Start of Source data

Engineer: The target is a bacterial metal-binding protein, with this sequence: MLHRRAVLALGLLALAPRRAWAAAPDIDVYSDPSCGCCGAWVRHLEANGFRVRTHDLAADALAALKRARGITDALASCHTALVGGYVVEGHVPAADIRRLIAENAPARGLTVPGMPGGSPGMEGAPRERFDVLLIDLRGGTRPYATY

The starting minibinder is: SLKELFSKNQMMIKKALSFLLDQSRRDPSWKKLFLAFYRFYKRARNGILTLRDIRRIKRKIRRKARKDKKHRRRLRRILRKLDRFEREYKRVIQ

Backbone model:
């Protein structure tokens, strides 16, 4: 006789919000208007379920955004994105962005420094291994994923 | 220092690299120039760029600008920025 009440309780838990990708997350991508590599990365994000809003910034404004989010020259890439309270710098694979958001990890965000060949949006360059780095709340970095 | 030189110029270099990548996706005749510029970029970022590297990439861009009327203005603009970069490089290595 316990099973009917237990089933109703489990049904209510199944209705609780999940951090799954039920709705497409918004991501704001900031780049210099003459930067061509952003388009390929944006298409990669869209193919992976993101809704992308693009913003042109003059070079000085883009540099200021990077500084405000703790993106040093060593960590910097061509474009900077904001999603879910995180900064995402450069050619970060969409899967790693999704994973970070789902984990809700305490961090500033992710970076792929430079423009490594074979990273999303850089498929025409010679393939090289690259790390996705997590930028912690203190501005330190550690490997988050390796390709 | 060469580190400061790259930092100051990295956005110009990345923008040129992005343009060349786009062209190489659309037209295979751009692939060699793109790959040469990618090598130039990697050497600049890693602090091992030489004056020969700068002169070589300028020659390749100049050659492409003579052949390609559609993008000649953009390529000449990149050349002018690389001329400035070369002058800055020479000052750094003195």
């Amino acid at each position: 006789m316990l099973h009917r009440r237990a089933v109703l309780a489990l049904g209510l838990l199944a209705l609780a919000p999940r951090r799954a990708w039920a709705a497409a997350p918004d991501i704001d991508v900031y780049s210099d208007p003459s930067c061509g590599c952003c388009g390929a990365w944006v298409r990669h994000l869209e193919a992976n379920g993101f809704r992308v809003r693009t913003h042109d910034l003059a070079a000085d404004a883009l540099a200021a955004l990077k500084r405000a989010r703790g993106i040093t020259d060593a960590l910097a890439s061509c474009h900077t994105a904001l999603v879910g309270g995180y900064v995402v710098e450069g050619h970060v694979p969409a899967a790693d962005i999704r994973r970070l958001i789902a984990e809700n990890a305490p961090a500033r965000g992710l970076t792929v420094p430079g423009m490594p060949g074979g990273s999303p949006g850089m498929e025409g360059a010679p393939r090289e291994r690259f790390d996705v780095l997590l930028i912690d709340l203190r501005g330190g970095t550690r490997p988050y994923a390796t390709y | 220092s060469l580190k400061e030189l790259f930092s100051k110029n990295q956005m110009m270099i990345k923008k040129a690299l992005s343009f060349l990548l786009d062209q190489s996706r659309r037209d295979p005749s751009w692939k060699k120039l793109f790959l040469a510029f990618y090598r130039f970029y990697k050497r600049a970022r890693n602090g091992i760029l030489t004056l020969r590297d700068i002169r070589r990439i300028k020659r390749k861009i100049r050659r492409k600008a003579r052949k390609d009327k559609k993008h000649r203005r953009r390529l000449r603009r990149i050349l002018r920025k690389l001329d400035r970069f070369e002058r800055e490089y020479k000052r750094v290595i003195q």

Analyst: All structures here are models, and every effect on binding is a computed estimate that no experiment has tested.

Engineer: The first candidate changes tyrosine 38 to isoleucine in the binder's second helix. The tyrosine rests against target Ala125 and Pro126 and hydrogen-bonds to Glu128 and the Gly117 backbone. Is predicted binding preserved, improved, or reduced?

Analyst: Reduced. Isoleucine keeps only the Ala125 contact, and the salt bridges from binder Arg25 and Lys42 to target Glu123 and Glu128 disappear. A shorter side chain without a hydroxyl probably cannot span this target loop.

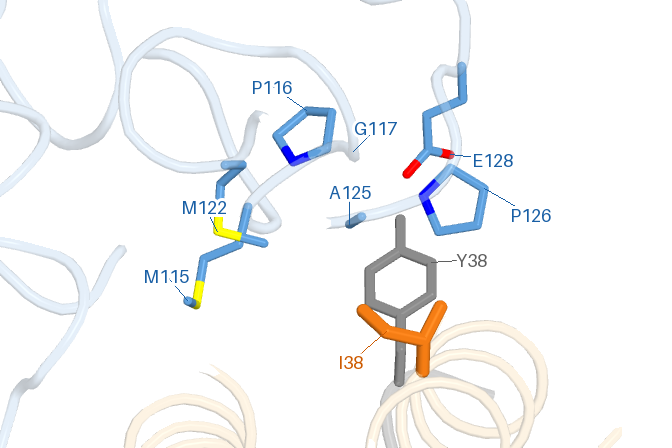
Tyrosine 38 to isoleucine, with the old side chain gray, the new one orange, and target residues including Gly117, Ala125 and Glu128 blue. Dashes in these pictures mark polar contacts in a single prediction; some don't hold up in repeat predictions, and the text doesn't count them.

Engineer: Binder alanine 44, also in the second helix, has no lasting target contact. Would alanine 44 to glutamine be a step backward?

End of Source data
Start of Source data

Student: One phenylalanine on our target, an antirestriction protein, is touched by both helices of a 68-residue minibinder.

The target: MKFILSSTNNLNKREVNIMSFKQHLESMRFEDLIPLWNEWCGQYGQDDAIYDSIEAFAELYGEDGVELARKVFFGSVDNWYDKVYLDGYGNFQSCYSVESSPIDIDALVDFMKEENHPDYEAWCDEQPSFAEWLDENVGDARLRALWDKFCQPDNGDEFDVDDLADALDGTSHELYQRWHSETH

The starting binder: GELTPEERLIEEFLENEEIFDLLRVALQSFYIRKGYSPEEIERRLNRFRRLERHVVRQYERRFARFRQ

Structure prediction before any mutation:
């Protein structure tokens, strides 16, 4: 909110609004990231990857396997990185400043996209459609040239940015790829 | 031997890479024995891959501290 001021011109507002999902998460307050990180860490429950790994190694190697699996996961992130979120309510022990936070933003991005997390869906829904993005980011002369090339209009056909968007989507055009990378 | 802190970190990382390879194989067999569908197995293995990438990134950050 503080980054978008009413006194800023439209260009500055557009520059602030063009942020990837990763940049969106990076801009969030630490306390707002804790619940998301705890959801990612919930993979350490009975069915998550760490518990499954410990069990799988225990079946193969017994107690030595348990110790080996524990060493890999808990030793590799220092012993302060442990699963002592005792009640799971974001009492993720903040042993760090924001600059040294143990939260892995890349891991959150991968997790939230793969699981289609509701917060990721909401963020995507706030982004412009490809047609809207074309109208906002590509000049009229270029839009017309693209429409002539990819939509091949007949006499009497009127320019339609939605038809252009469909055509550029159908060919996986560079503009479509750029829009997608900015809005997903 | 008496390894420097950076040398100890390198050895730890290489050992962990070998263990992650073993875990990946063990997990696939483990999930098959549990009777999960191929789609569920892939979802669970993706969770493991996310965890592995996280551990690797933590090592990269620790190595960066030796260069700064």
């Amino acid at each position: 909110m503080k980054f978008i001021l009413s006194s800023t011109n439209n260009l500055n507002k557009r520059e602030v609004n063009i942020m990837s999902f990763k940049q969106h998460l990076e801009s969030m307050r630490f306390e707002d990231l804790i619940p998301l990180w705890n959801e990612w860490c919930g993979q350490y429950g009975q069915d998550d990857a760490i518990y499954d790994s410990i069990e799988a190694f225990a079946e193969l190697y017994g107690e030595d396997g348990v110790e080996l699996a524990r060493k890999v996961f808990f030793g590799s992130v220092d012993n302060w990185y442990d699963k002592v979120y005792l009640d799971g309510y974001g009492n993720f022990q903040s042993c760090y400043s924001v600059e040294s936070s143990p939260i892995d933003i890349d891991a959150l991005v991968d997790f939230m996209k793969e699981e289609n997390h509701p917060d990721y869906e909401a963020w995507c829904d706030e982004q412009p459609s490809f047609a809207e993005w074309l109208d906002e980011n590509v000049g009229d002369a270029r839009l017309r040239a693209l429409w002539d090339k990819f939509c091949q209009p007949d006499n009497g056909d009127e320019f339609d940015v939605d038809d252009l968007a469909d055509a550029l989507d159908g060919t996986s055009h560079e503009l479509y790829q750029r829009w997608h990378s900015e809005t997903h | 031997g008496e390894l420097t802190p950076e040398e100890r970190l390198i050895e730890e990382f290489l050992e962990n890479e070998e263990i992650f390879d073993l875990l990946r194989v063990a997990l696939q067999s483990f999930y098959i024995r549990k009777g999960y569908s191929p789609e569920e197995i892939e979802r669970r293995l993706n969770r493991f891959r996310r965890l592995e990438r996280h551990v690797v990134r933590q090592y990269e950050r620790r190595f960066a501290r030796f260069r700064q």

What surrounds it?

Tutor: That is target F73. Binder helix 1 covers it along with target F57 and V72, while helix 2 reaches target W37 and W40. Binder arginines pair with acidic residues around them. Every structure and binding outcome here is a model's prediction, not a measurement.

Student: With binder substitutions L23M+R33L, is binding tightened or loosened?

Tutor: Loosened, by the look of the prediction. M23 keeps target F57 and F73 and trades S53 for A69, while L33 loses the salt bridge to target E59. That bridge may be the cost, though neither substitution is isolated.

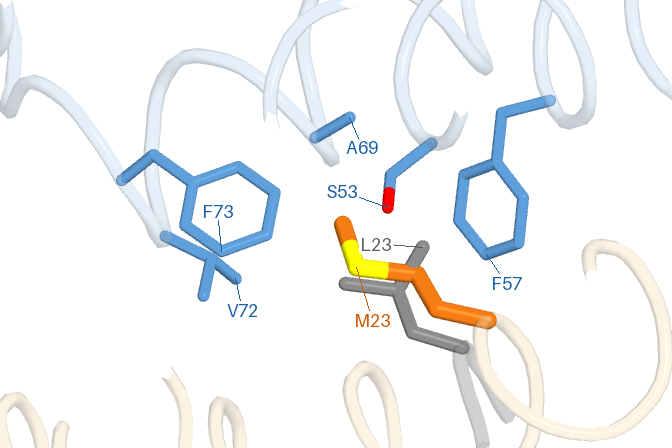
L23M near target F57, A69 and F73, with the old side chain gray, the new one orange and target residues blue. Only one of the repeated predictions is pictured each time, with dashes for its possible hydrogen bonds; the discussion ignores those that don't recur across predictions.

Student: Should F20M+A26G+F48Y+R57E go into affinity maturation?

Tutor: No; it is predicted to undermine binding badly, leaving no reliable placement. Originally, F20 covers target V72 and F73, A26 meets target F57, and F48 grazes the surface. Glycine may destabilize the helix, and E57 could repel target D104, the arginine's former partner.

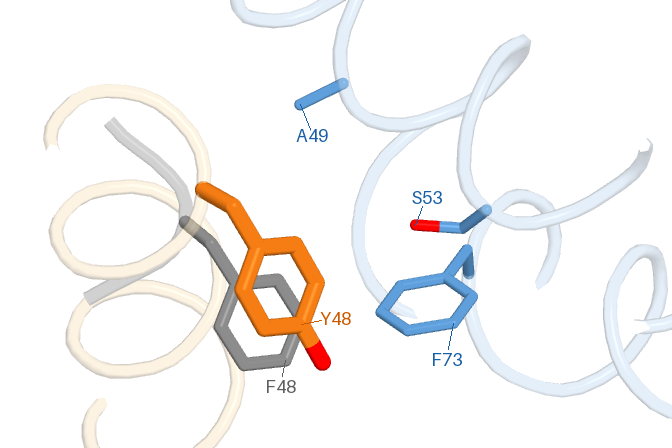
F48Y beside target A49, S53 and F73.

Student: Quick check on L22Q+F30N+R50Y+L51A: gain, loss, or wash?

End of Source data
Start of Source data

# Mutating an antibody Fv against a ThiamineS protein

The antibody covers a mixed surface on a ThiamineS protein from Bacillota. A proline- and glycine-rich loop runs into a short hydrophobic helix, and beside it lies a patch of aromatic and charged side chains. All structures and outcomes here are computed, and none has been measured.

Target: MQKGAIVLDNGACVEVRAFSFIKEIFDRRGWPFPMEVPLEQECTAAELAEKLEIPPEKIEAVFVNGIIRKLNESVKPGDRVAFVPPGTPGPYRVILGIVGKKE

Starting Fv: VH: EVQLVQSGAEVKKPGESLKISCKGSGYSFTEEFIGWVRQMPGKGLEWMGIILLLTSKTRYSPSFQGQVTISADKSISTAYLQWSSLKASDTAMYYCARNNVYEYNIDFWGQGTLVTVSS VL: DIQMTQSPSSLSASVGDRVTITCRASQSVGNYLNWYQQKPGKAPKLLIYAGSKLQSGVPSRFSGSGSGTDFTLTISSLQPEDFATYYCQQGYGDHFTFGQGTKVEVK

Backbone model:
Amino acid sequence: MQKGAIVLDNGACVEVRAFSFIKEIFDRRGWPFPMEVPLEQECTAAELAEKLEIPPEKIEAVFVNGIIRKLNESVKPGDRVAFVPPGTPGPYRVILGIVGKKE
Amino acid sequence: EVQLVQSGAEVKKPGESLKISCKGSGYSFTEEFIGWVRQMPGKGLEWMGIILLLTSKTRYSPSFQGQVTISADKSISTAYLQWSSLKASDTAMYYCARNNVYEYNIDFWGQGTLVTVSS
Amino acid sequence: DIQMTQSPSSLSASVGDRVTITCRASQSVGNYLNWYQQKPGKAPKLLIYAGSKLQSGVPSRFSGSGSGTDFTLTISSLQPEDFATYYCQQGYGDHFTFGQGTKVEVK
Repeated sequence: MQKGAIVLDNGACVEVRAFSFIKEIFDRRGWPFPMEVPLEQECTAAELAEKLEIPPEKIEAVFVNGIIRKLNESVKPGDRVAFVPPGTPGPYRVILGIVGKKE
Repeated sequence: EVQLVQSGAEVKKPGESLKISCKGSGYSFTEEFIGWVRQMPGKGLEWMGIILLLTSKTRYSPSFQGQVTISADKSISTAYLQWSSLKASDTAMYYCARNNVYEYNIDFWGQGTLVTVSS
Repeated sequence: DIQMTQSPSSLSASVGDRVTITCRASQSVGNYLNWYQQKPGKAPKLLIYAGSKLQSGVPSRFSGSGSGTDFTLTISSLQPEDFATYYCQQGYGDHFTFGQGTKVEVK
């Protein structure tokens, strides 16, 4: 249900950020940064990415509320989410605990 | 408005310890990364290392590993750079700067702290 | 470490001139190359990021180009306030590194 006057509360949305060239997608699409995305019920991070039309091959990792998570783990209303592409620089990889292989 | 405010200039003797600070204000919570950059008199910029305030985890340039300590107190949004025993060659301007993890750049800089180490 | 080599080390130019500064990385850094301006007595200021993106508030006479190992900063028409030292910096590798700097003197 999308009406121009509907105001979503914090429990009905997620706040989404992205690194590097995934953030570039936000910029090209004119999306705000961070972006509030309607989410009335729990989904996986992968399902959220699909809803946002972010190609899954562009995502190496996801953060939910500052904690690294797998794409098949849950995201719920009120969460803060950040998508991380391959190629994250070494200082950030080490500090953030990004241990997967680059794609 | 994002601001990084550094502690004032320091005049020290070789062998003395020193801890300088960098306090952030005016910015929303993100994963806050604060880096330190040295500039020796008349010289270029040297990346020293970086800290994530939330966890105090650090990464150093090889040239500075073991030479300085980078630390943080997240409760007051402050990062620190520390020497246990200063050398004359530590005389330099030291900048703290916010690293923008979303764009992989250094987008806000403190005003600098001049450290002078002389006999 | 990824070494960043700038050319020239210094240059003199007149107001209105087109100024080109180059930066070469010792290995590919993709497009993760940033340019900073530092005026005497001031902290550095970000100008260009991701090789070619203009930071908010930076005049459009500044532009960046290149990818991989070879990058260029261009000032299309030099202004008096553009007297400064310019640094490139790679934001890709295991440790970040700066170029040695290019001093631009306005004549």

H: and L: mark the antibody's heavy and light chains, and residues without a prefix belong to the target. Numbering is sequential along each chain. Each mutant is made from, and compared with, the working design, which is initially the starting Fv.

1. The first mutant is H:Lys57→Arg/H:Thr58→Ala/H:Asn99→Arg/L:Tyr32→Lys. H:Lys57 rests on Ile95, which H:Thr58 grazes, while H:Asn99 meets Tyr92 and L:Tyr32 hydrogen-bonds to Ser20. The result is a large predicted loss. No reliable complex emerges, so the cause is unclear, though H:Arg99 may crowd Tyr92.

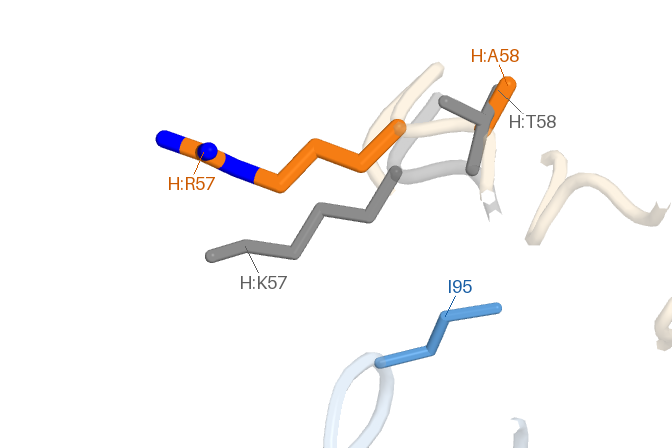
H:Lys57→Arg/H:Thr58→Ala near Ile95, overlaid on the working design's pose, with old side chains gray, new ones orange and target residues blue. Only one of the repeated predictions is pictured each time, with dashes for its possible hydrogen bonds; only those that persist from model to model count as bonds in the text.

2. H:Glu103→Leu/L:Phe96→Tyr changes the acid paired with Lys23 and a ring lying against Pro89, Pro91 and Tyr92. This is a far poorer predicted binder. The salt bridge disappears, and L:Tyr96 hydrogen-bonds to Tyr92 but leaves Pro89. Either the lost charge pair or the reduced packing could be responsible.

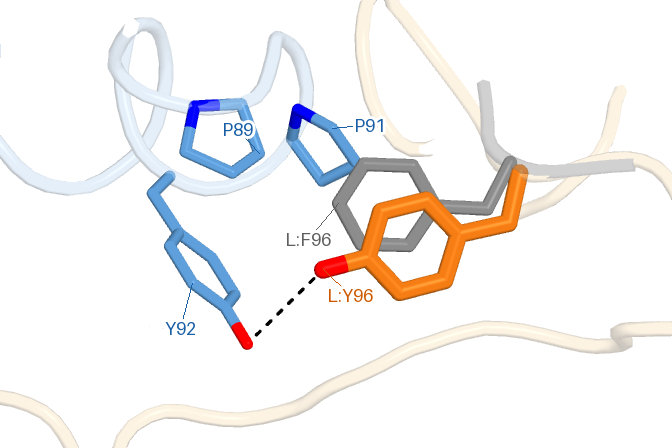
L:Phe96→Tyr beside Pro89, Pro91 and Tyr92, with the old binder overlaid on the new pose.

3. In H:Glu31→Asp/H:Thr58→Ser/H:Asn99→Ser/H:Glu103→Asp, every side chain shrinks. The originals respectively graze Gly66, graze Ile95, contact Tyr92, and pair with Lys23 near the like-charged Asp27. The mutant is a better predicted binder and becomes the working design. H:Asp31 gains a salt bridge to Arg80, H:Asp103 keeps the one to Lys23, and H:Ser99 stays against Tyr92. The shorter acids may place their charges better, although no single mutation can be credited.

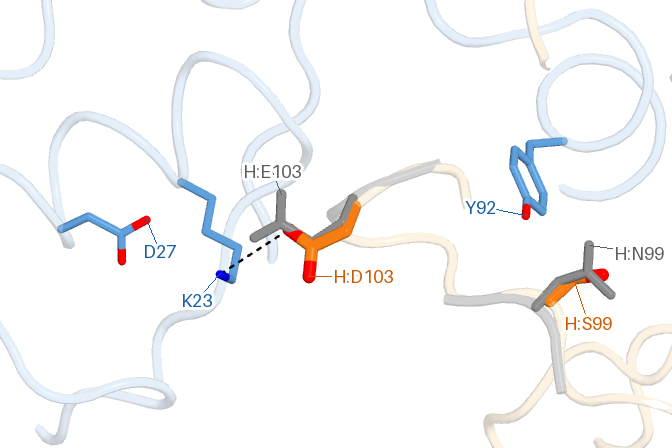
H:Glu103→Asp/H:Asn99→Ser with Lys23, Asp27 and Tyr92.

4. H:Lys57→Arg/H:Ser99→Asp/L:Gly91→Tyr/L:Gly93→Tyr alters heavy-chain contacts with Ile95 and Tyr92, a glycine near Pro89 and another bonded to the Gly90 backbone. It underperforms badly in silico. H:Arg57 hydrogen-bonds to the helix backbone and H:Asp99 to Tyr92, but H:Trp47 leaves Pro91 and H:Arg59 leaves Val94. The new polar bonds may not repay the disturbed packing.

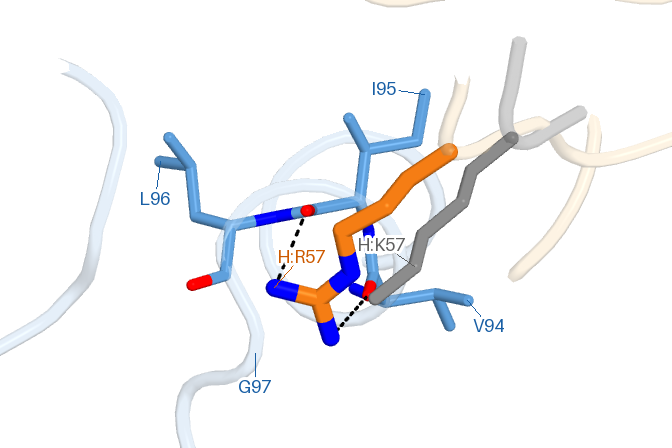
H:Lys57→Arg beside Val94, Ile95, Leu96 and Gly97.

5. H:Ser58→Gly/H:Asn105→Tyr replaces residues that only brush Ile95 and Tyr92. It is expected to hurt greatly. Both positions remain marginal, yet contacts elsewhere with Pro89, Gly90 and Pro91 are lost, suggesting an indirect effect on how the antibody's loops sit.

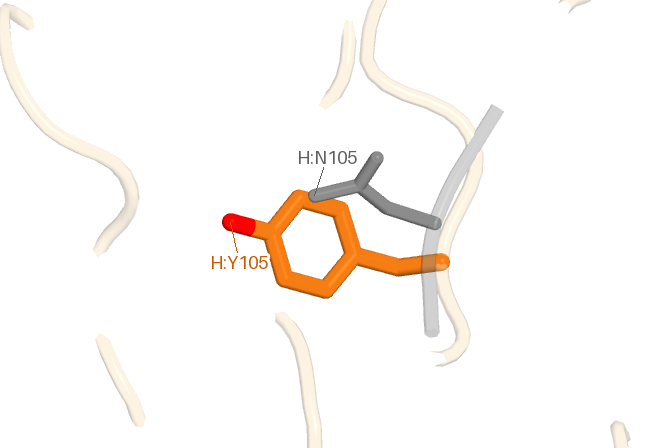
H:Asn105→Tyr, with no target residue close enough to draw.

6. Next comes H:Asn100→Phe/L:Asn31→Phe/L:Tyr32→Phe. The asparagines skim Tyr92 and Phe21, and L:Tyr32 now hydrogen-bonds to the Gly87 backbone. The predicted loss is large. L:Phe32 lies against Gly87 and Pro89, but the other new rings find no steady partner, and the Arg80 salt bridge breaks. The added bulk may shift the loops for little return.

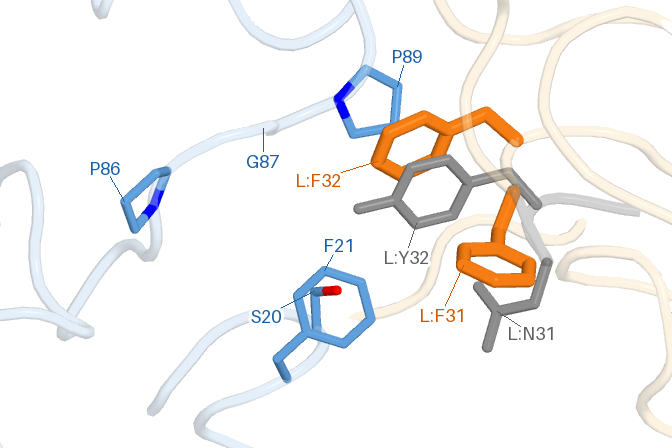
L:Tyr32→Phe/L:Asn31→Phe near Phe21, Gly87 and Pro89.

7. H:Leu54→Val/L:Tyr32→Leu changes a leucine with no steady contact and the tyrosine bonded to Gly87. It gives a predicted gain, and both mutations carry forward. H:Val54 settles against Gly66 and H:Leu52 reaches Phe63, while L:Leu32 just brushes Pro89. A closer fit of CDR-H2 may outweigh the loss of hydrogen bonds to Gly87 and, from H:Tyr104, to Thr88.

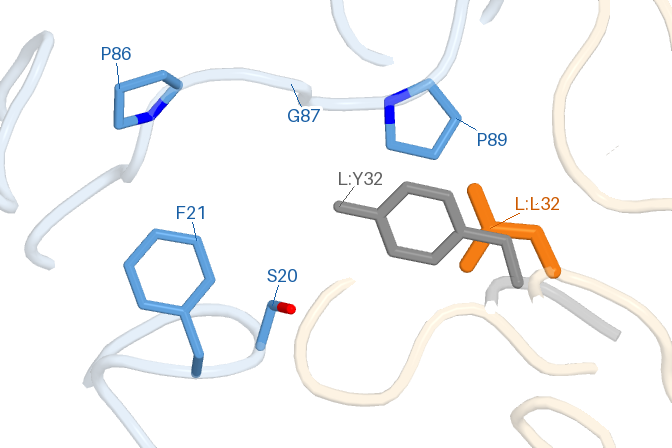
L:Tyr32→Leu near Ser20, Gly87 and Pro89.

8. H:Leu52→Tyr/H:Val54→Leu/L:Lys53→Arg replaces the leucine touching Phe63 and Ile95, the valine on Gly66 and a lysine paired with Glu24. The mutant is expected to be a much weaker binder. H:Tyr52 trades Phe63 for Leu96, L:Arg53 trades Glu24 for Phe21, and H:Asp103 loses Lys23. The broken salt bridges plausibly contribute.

End of Source data

Aim of the exercise
When a line in the data contains the string "pose", copy that line.

Output
H:Lys57→Arg/H:Thr58→Ala near Ile95, overlaid on the working design's pose, with old side chains gray, new ones orange and target residues blue. Only one of the repeated predictions is pictured each time, with dashes for its possible hydrogen bonds; only those that persist from model to model count as bonds in the text.
L:Phe96→Tyr beside Pro89, Pro91 and Tyr92, with the old binder overlaid on the new pose.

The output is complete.